== TASK STATEMENT ==
Search the listing below for the string "blue", then copy every line it appears in.

== RECORDS PROVIDED ==
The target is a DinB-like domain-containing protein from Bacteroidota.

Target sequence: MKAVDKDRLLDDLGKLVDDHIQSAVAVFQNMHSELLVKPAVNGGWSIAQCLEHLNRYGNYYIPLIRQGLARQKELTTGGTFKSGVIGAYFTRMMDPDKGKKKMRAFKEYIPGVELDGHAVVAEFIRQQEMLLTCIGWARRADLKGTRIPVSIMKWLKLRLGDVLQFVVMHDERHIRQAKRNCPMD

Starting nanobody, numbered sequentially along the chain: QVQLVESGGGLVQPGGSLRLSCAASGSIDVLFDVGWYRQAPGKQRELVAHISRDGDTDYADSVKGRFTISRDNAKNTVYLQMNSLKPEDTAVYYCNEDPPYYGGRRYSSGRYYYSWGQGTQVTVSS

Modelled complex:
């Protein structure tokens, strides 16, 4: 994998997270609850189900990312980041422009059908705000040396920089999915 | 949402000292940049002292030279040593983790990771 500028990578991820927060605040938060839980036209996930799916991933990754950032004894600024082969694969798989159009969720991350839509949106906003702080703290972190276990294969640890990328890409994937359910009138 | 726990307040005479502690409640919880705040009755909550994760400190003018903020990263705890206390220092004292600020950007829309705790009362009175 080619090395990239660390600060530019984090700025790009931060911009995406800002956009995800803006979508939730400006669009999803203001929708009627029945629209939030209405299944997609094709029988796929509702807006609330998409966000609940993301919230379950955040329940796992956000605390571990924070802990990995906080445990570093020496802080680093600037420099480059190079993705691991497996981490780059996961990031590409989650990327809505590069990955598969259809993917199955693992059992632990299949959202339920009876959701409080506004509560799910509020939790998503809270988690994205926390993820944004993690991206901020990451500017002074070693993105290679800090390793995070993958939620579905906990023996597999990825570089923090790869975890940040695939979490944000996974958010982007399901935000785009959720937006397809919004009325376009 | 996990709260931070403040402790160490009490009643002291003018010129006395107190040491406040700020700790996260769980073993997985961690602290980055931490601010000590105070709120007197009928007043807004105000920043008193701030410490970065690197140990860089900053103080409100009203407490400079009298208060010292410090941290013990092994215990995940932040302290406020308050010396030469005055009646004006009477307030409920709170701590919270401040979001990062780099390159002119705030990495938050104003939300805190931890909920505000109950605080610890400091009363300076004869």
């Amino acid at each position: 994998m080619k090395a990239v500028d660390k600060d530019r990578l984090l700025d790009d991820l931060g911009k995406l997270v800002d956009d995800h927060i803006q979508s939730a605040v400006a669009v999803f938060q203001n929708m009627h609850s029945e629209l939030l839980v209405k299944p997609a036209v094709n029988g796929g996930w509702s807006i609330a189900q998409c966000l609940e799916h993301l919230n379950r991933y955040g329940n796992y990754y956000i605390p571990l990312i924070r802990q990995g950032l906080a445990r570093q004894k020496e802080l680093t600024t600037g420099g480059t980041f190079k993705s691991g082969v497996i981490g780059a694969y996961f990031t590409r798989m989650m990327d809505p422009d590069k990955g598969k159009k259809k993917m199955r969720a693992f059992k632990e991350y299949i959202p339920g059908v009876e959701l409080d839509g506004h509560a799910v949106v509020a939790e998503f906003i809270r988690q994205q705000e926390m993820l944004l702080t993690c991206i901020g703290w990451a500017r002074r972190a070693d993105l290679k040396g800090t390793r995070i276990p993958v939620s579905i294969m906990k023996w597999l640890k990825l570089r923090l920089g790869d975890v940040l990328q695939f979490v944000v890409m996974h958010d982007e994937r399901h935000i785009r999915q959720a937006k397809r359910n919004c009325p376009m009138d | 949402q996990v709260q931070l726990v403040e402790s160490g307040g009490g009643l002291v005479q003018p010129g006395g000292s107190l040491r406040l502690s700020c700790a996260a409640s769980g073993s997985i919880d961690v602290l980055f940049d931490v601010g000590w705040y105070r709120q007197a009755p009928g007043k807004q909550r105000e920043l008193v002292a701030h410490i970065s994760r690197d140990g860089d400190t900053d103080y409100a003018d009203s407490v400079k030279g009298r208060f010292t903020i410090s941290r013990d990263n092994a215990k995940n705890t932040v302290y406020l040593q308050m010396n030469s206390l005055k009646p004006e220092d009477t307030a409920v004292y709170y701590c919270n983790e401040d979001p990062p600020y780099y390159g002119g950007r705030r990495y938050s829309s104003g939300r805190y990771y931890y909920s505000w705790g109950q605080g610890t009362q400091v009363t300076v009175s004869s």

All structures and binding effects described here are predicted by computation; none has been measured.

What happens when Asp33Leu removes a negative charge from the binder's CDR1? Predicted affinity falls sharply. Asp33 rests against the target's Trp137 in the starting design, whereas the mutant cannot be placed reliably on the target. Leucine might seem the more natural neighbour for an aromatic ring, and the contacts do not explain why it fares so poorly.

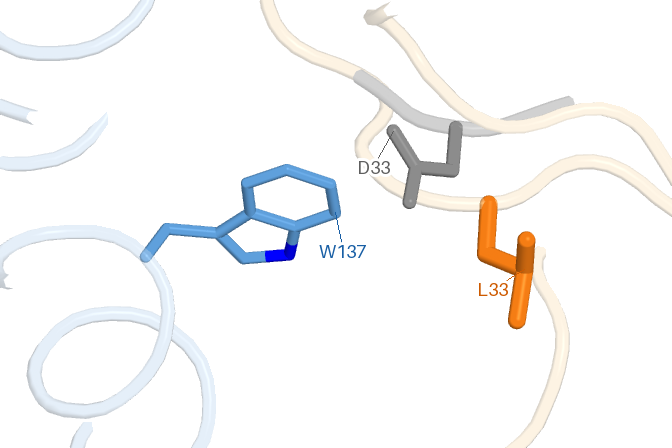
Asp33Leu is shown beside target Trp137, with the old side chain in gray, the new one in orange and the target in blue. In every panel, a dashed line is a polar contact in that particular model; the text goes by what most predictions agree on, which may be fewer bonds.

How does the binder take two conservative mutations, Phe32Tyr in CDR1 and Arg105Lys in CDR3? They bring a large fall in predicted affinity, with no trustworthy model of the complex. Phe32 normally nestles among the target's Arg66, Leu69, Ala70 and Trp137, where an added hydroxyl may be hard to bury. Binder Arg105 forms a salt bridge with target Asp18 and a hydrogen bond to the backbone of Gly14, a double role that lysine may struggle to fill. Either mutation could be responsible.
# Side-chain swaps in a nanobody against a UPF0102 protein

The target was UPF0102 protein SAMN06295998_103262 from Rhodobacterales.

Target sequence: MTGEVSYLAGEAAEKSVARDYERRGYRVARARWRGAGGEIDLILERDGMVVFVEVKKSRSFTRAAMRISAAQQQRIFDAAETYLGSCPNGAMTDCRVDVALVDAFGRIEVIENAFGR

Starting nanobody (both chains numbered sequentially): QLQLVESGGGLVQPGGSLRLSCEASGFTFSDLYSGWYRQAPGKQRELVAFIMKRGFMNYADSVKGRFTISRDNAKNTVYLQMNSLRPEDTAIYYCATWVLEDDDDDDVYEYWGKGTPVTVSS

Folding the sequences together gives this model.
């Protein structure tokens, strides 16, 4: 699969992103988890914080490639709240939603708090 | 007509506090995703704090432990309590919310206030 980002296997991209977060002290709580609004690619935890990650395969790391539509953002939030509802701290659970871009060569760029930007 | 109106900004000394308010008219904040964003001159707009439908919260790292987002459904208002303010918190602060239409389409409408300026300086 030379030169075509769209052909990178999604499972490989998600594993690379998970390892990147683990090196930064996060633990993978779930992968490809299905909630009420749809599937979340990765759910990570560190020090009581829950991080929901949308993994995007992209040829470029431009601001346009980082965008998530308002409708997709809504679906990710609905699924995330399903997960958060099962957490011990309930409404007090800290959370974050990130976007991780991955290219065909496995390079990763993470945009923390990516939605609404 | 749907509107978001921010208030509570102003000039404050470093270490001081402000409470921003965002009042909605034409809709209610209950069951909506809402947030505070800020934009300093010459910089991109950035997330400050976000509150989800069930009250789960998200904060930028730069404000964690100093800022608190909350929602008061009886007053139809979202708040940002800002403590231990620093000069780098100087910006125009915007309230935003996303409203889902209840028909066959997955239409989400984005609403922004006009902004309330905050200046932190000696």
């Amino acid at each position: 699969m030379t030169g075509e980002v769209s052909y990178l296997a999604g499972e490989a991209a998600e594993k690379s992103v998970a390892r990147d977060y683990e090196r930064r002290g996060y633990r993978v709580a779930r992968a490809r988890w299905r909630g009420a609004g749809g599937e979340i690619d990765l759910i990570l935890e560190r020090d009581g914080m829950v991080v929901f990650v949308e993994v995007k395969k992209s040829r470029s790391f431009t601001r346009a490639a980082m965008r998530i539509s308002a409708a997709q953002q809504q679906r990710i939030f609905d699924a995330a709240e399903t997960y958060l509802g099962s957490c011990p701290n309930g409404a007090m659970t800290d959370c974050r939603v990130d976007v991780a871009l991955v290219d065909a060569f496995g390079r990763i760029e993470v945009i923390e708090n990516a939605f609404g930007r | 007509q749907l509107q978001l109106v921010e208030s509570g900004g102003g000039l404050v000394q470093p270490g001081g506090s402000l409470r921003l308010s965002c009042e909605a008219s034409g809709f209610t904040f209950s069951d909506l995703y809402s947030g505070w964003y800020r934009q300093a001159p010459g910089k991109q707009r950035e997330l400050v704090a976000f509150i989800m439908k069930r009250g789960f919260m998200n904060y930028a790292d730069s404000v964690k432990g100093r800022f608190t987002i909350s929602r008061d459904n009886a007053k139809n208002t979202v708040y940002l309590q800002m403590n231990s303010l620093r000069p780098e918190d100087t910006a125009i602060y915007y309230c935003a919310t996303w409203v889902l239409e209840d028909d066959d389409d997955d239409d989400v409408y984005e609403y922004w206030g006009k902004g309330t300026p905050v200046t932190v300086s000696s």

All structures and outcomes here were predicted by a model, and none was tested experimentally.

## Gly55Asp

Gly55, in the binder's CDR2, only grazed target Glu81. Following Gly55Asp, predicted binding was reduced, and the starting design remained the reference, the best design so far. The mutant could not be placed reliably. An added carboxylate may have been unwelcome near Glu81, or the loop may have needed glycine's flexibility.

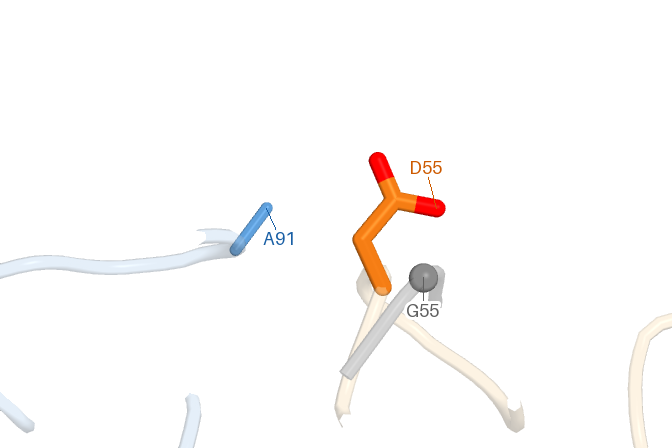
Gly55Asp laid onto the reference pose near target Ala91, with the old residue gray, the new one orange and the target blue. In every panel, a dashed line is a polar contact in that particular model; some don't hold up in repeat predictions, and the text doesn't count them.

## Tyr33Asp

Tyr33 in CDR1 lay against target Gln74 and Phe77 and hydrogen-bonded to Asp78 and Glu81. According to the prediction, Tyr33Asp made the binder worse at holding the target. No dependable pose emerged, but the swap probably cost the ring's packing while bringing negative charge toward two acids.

== REPLY ==
Asp33Leu is shown beside target Trp137, with the old side chain in gray, the new one in orange and the target in blue. In every panel, a dashed line is a polar contact in that particular model; the text goes by what most predictions agree on, which may be fewer bonds.
Gly55Asp laid onto the reference pose near target Ala91, with the old residue gray, the new one orange and the target blue. In every panel, a dashed line is a polar contact in that particular model; some don't hold up in repeat predictions, and the text doesn't count them.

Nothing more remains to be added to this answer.